Increased SeO32- concentration reduced H2S evolution from SO32- during whole cell and cell-free extract reductions by Clostridium pasteurianum. H2S production from SO42- was completely inhibited by SeO32- in stationary phase cells. Generation times increased with greater SeO32- concentration, the increase with 1 mM SeO32- being a factor of 2.5 for 1 mM SO32-, and over 3 for 1 mM SO42- reductions. In vitro and in vivo experiments with proposed intermediates of the SO32- reduction pathway show that SeO32- inhibited both the S3O62- to S2O32- and S2O32- to S2- reaction sequences with the latter being more pronounced in growth experiments. Both extracts and whole cells reduced SeO32- to Se0 but Se0 granules were not found in the cell's cytoplasm. The formation of S2O32- by an extracellular chemical mechanism appears not to have occurred in these experiments. Increased SeO32- concentration had the effect of compressing the isotopic release pattern for H2S along the H2S production axis and did not significantly alter the maximum and minimum values of delta 34S. Thus, inhibition by SeO32- limited the conversions of sulfur species without altering the isotopic selectivity of rate-controlling steps in the pathway.
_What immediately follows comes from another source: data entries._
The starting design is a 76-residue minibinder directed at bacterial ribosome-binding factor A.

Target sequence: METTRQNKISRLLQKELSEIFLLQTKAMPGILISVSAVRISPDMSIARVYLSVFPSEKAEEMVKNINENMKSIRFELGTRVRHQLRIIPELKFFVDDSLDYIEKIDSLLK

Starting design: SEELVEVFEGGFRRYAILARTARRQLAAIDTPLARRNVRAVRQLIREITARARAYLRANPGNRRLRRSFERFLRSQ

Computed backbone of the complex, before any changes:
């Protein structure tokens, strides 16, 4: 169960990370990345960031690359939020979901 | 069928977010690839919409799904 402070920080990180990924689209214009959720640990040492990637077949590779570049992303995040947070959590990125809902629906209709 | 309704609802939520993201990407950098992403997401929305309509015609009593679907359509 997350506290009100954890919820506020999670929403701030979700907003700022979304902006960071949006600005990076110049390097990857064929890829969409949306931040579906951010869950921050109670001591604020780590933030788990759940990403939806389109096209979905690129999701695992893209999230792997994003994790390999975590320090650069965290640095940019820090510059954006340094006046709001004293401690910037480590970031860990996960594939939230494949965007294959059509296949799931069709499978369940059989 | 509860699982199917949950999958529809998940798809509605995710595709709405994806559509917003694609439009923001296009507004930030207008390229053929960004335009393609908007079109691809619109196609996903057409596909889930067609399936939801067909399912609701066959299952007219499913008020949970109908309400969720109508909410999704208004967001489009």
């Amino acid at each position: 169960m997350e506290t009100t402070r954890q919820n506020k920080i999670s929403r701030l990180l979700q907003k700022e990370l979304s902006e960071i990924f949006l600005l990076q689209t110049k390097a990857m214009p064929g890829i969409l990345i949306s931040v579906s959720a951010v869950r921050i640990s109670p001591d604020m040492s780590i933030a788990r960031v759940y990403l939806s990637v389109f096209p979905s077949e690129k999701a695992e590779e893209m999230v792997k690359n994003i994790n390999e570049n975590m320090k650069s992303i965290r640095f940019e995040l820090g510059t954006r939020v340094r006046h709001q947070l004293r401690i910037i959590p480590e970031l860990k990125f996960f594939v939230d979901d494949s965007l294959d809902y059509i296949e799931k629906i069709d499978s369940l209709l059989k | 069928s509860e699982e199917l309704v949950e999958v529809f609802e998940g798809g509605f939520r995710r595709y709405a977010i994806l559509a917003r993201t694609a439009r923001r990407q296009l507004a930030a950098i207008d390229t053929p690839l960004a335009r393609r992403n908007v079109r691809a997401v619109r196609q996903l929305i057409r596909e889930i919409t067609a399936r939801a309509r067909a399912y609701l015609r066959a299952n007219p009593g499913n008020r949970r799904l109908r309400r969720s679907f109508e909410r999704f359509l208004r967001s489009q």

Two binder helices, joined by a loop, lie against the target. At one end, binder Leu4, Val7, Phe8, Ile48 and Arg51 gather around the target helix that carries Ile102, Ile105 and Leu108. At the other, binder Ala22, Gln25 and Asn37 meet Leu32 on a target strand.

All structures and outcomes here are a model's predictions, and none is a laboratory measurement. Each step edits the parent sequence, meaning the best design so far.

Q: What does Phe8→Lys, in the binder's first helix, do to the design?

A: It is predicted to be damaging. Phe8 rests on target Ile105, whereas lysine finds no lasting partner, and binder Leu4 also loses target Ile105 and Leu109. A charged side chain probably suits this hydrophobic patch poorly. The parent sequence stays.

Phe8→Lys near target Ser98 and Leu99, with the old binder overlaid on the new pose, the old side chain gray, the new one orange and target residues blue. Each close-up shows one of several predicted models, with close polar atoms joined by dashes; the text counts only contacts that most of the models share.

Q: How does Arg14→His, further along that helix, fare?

Stable isotope fractionation by Clostridium pasteurianum. 2. Regulation of sulfite reductases by sulfur amino acids and their influence on sulfur isotope fractionation during SO32- and SO42- reduction.
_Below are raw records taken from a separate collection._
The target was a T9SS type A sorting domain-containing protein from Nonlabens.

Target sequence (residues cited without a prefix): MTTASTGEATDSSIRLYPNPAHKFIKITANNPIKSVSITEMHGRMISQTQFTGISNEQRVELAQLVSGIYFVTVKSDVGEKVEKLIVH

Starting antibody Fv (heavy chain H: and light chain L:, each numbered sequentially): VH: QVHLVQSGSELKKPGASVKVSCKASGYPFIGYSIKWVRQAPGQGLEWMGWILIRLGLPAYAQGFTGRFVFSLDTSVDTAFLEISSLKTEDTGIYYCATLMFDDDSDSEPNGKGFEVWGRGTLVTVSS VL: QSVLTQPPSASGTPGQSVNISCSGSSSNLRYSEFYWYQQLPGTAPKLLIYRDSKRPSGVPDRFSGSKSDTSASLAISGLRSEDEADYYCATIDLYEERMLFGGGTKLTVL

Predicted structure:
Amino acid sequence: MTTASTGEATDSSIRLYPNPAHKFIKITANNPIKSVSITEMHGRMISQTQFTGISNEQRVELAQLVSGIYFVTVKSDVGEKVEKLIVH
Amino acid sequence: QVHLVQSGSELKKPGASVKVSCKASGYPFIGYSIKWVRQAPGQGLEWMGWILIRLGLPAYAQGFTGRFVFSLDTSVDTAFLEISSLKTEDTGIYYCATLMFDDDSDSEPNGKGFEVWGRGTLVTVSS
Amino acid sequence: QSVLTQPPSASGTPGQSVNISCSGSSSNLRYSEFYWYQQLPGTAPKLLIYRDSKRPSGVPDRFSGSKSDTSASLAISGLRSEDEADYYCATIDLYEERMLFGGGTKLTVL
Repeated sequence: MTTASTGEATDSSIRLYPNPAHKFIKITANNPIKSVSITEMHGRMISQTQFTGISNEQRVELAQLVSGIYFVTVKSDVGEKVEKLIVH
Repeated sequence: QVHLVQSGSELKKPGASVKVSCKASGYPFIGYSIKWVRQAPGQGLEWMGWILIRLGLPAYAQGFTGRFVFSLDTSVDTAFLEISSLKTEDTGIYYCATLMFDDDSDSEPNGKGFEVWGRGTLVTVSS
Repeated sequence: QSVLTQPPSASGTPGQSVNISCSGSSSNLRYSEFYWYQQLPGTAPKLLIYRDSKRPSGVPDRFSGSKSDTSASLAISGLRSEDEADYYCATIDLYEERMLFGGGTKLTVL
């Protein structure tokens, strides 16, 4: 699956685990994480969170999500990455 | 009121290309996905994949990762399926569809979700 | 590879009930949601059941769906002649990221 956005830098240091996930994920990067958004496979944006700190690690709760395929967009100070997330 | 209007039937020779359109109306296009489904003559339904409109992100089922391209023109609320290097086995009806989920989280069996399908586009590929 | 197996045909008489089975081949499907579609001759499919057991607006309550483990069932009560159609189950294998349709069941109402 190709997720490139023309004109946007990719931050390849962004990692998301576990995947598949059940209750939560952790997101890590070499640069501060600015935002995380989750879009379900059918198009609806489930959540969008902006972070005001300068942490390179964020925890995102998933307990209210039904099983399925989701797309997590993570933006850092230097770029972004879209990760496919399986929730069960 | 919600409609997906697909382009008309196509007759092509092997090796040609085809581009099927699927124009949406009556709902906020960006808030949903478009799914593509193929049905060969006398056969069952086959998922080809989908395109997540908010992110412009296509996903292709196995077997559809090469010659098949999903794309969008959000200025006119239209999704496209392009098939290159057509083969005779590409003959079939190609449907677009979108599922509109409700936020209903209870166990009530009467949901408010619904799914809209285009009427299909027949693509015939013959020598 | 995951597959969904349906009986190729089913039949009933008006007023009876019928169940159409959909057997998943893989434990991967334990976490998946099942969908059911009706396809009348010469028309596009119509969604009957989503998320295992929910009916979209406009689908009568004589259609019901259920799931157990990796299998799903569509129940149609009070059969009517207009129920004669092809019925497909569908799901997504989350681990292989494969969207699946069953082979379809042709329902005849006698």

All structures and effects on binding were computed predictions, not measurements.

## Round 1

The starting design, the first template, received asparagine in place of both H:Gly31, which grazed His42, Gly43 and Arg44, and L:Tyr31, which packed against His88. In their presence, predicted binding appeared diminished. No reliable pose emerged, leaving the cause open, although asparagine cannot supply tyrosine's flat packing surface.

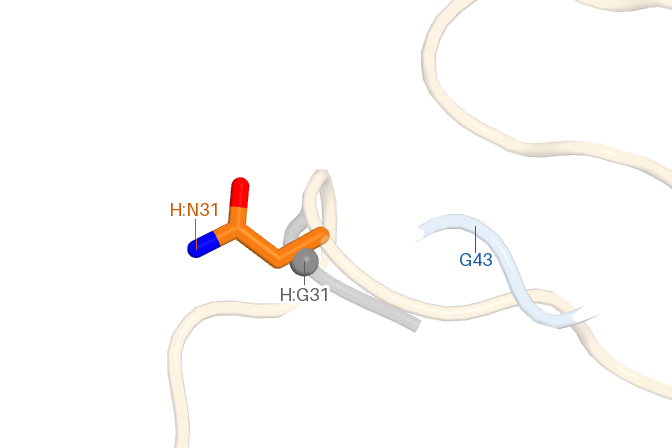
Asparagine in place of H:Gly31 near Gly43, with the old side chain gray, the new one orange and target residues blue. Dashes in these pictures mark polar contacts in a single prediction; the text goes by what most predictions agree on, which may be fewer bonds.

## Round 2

In addition to an assimilatory sulfite reductase, studies of cultures of Clostridium pasteurianum supplemented with methionine, cysteine, and 35SO42- provides evidence for another reductase which is induced by SO32-. This inducible reductase appears to be dissimaltory because of the copious sulfide production arising when the cells are grown on SO32-. Cysteine can repress the assimilatory sulfite reductase but does not affect the inducible reductase. During late logarithmic growth on 1 mM SO42- + 10mM cysteine, depression of the inducible reductase occurred along with increased sulfide production. The presence of 1 mM cysteine and (or) 1 mM cysteine and (or) 1 mM methionine does not affect the inverse sulfur isotope effect for evolved H2S. However, 5 and 10 mM cysteine reduce the maximum delta34S value for released H2S from +40 to 10%. A small conversion of cysteine to H2S by C. pasteurianum occurs, but only in the stationary phase.

The use of stable sulfur isotope labelling to elucidate sulfur metabolism by Clostridium pasteurianum.

An unique isotope labelling experiment was conducted whereby mixtures of sulfate and sulfite of different isotopic compositions were metabolized by Clostridium pasteurianum. The results showed during reduction of 1 mM SO3= plus 1 mM SO4=, essentially all evolved H2S arose from the sulfite whereas in the case of cellular sulfur, 85% was derived from sulfite and the remainder from sulfate.

Morphological modifications of cells of Clostridium pasteurianum caused by growth on sulfite.

The morphology of Clostridium pasteurianum cells grown on 10(-2) M SO32- showed significant alteration in cell shape and the absence of the electron translucent reserve polysaccharide (amylopectin) when compared to sulfate-grown cells. At the lower sulfite concentrations (10(-3) and 10(-4)M SO32-) the cells showed the cytoplasmic changes noted above but the cell shapes were not modified.